Ворониха покачала головой.

– Тогда иди. Вымоли прощения у Корня! Стой! Не делай этого! Презирать будет еще больше. Сначала я подумала, что, выстрадав, обретешь понимание. И только сейчас снизошло – заслужи! Заслужи не прощение. Они презирают не за то, что ты спала с двумя сразу. Я же сплю. И ничего. Они презирают за то, что ты – никто. Что от жизни хочешь только легкости и удовольствий. Так?

– Так было, – кивнула Ворониха, – до этого разговора с тобой. Вчера.

– Им не нужны такие. Они таких не видят в упор. А привлечешь внимание – пожалеешь. Вспомни, как Белый говорил: «Я таких десяток за золотой куплю!» Помнишь? Продажные им не интересны. Они собирают вокруг себя Достойных. Достойных сердцем. И этим меняют Мир. Меняют людей. Стань Достойной!

– Как? – тихо прошептала Ворониха.

– Служи. Заслужи! Иди в пыль, в грязь, в кровь. Изменись. Или сгинь. К Матери Жалее иди. Им маги нужны. Прими обет послушания. Измени себя. Измени мир вокруг себя.

– Послушницей? – удивилась Ворониха.

– Посмотри на меня! – схватила сестру за подбородок Чума. – Посмотри! Узнаешь жгучую Ворониху, что сжигала мужчин от страсти? Нет? Я – как казенная крыса, целый день копаюсь в бумажках! А теперь спроси меня – рада ли я? Счастлива ли? Хочу ли я назад, в отчий дом, к балам и шумному, бездумному прожиганию жизни? А?

– Ты сама ответила на свой вопрос, – кивнула Ворониха, двигая подбородком пальцы сестры, что больно сжали ее.

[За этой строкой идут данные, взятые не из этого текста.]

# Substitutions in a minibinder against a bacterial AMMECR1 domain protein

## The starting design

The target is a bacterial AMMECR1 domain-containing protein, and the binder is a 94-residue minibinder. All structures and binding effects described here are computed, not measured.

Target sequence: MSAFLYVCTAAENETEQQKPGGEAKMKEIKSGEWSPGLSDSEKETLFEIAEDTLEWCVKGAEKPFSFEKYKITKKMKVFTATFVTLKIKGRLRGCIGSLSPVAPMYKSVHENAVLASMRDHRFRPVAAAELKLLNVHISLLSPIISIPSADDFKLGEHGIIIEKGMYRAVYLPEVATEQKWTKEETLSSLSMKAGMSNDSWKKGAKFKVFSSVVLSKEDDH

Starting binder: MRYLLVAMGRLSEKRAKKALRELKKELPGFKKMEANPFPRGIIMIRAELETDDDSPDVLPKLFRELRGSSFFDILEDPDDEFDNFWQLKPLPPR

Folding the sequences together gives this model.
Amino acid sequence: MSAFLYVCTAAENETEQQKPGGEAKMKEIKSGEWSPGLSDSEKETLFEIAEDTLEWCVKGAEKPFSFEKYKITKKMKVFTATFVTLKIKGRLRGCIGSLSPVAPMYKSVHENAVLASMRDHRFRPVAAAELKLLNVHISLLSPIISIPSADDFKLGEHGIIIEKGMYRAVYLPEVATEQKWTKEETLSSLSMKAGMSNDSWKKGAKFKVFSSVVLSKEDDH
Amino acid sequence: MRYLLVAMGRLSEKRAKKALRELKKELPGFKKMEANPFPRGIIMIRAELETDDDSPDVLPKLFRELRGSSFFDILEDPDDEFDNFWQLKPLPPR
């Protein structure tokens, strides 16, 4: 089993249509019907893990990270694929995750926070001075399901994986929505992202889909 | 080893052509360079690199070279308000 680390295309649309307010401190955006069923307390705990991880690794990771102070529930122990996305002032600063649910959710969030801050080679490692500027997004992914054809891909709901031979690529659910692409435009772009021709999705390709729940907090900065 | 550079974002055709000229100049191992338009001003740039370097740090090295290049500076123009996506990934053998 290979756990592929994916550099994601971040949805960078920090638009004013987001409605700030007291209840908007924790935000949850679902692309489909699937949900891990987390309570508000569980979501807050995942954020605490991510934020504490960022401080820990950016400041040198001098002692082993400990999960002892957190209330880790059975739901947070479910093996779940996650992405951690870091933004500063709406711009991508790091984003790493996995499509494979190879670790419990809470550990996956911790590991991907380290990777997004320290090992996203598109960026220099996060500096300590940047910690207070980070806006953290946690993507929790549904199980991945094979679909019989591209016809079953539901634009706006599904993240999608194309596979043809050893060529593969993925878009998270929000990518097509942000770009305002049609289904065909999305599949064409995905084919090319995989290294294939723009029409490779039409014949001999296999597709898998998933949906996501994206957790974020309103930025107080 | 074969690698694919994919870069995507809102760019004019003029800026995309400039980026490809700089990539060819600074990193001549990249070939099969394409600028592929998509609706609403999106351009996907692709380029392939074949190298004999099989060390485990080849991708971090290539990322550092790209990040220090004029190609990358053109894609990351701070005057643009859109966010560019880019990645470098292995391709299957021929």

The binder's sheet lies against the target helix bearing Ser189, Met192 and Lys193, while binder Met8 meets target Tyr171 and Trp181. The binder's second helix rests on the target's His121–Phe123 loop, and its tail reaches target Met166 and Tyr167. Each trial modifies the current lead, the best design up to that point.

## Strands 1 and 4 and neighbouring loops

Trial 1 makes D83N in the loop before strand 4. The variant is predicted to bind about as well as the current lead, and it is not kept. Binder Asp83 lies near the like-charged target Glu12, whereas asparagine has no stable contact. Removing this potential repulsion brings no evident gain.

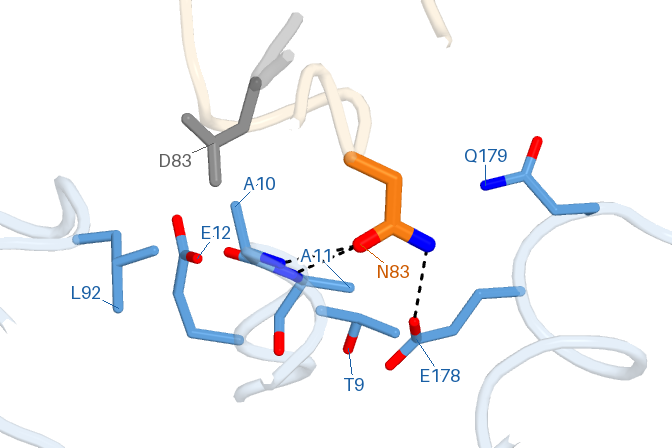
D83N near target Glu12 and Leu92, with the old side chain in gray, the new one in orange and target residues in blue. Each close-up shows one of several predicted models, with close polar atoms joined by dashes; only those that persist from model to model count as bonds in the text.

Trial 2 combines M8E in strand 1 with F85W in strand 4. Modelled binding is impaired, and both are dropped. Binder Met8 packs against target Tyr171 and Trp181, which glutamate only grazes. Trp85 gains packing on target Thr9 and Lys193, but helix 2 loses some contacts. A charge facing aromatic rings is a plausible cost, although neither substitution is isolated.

– Да! Я изменилась! Я достигла того, о чем даже не мечтала! Я на самых верхах общества! Так высоко, что оглянуться страшно! Я уважаема! Любима! Достойными людьми! Мое имя, новое имя – не старое – знает весь Мир! Или узнает! И я делаю то, что нужно! А не то, что хочется! Хотя мне хочется! Хочется сделать порученное мне со всем усердием и прилежанием! Сделать как раз то, что нужно. Мне хочется! Мне пресны балы и пустое жужжание – ни о чем! Мне пресны наряды и прически! Мне стало холодно золото! Вся казна Лебедей – моя! Греет? Нет! Морозит ужасом! Не напортачить бы! Боюсь не суда! Боюсь насмешливого взгляда этих… осуждения их! Боюсь больше смерти! А как князь о моем здоровье печется? Бумажной крысы? А? Посмотри на меня! На такую вот, серую, пузатую, опухшую, выцветшую! Я счастлива! Это – самое достойное, о чем я даже не мечтала! Я изменилась. И мой мир изменился. Понимаешь? Поймешь ли?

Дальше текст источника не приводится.